▶ [EXERCISE INSTRUCTIONS]: Leave out every picture and set down, exactly, the lines below from the one holding "User: If the" up to and including the one holding "User: Does Leu20Ile".

Records from a data source:
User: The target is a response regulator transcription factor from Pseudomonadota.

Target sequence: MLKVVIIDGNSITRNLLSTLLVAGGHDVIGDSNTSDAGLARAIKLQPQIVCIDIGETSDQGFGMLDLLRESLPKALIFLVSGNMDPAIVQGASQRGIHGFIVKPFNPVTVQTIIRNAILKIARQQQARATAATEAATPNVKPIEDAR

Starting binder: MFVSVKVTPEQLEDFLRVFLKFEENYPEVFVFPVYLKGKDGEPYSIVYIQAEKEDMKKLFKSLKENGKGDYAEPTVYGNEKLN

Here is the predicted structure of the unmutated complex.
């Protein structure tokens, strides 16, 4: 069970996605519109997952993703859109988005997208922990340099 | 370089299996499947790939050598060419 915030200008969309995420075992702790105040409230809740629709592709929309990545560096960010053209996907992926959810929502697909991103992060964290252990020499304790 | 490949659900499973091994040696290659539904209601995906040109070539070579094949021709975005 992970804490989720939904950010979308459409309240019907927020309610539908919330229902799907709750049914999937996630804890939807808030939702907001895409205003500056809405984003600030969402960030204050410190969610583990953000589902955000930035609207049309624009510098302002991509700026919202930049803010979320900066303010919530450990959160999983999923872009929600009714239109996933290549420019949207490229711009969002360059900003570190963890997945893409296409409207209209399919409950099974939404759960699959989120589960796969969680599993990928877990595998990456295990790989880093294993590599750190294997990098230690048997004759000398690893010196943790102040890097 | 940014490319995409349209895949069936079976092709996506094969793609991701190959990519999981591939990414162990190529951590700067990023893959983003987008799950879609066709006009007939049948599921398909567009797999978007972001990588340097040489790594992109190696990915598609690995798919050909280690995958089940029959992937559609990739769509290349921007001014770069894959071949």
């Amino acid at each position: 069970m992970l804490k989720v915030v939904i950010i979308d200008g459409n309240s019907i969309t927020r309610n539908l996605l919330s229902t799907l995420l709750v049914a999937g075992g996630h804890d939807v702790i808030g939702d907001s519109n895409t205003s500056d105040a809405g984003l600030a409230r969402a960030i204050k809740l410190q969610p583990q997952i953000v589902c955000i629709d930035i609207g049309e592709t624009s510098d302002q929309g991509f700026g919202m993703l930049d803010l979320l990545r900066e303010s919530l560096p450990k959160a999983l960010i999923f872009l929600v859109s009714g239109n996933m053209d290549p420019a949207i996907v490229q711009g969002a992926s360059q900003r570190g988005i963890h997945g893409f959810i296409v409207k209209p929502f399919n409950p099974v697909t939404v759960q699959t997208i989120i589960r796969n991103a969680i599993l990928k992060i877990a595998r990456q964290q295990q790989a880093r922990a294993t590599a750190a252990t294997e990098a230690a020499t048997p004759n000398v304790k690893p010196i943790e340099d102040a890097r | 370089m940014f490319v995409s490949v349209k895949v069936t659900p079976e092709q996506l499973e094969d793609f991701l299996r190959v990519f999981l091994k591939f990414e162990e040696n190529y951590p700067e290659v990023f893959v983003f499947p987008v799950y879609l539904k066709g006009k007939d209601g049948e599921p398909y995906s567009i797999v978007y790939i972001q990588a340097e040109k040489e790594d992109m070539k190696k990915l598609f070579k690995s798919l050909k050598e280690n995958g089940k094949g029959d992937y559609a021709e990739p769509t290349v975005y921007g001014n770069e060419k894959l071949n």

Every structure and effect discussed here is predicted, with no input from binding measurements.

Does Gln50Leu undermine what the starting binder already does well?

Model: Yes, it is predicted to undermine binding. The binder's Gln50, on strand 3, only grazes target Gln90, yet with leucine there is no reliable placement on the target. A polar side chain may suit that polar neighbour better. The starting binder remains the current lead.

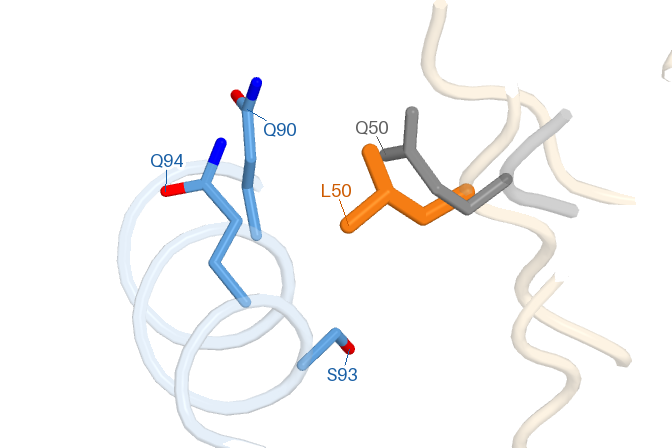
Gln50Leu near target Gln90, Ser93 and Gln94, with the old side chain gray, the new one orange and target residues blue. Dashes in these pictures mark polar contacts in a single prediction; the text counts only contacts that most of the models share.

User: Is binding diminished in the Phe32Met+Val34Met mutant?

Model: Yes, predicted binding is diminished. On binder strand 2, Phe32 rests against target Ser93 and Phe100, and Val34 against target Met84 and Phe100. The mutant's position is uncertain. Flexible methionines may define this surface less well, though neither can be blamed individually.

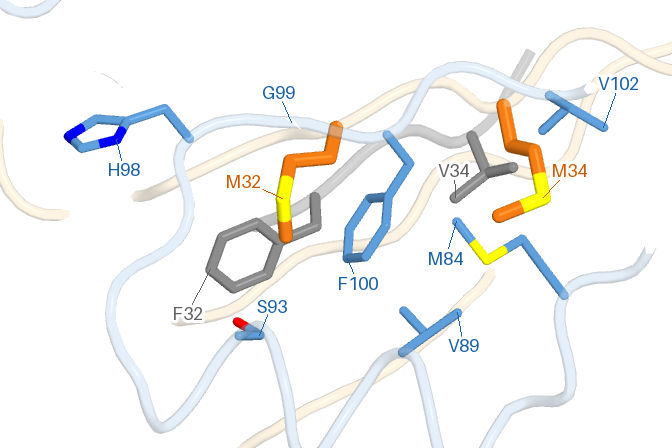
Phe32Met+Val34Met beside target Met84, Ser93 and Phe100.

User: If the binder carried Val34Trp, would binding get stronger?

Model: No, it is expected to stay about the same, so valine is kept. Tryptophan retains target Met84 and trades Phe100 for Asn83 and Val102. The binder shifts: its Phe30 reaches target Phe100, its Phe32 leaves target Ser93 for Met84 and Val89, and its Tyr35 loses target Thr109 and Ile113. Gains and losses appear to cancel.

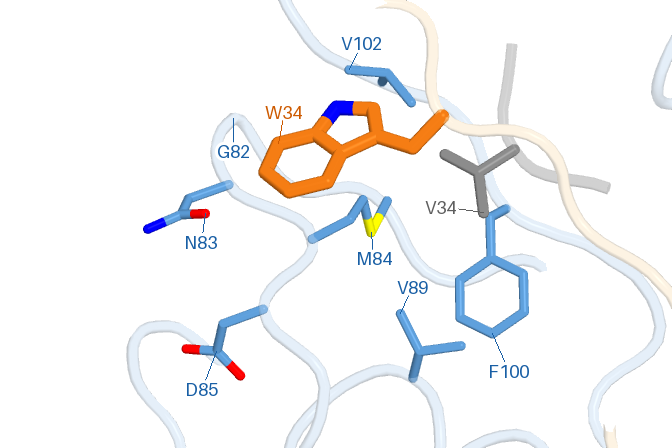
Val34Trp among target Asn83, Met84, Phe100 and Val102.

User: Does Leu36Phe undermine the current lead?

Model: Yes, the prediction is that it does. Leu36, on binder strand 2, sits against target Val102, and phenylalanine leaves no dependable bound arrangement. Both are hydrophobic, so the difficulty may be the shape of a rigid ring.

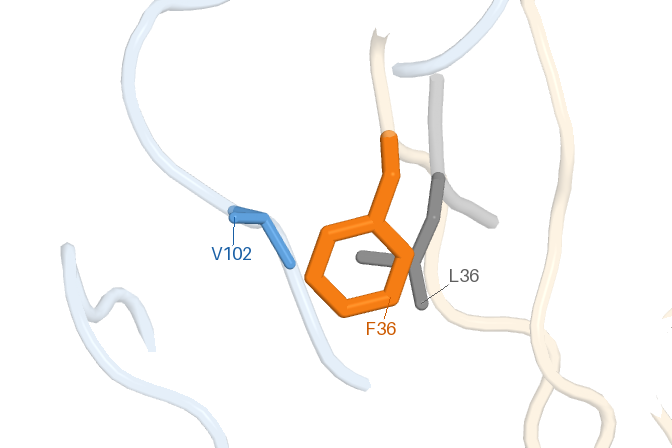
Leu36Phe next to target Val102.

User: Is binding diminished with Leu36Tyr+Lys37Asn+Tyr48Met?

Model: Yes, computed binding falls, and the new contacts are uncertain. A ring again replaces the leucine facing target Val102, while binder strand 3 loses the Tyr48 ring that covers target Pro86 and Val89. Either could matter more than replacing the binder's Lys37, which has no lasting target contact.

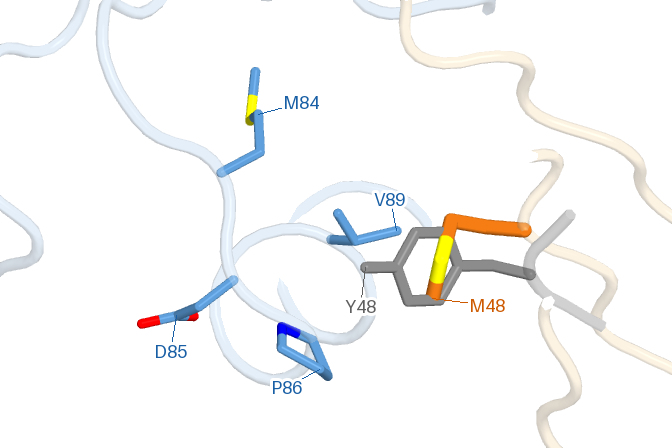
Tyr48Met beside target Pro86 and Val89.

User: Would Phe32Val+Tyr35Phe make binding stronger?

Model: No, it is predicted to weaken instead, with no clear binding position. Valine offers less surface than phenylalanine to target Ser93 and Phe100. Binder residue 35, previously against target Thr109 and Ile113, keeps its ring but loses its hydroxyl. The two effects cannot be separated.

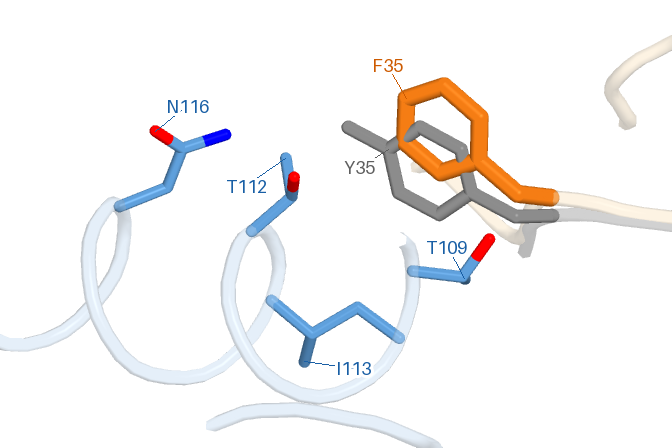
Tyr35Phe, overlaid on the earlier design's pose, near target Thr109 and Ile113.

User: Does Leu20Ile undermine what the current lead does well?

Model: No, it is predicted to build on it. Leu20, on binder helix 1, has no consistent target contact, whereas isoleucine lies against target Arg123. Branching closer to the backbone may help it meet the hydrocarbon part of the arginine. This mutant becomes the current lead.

▶ [RESULT FOR THIS TASK]:
User: If the binder carried Val34Trp, would binding get stronger?

Model: No, it is expected to stay about the same, so valine is kept. Tryptophan retains target Met84 and trades Phe100 for Asn83 and Val102. The binder shifts: its Phe30 reaches target Phe100, its Phe32 leaves target Ser93 for Met84 and Val89, and its Tyr35 loses target Thr109 and Ile113. Gains and losses appear to cancel.

Val34Trp among target Asn83, Met84, Phe100 and Val102.

User: Does Leu36Phe undermine the current lead?

Model: Yes, the prediction is that it does. Leu36, on binder strand 2, sits against target Val102, and phenylalanine leaves no dependable bound arrangement. Both are hydrophobic, so the difficulty may be the shape of a rigid ring.

Leu36Phe next to target Val102.

User: Is binding diminished with Leu36Tyr+Lys37Asn+Tyr48Met?

Model: Yes, computed binding falls, and the new contacts are uncertain. A ring again replaces the leucine facing target Val102, while binder strand 3 loses the Tyr48 ring that covers target Pro86 and Val89. Either could matter more than replacing the binder's Lys37, which has no lasting target contact.

Tyr48Met beside target Pro86 and Val89.

User: Would Phe32Val+Tyr35Phe make binding stronger?

Model: No, it is predicted to weaken instead, with no clear binding position. Valine offers less surface than phenylalanine to target Ser93 and Phe100. Binder residue 35, previously against target Thr109 and Ile113, keeps its ring but loses its hydroxyl. The two effects cannot be separated.

Tyr35Phe, overlaid on the earlier design's pose, near target Thr109 and Ile113.

User: Does Leu20Ile undermine what the current lead does well?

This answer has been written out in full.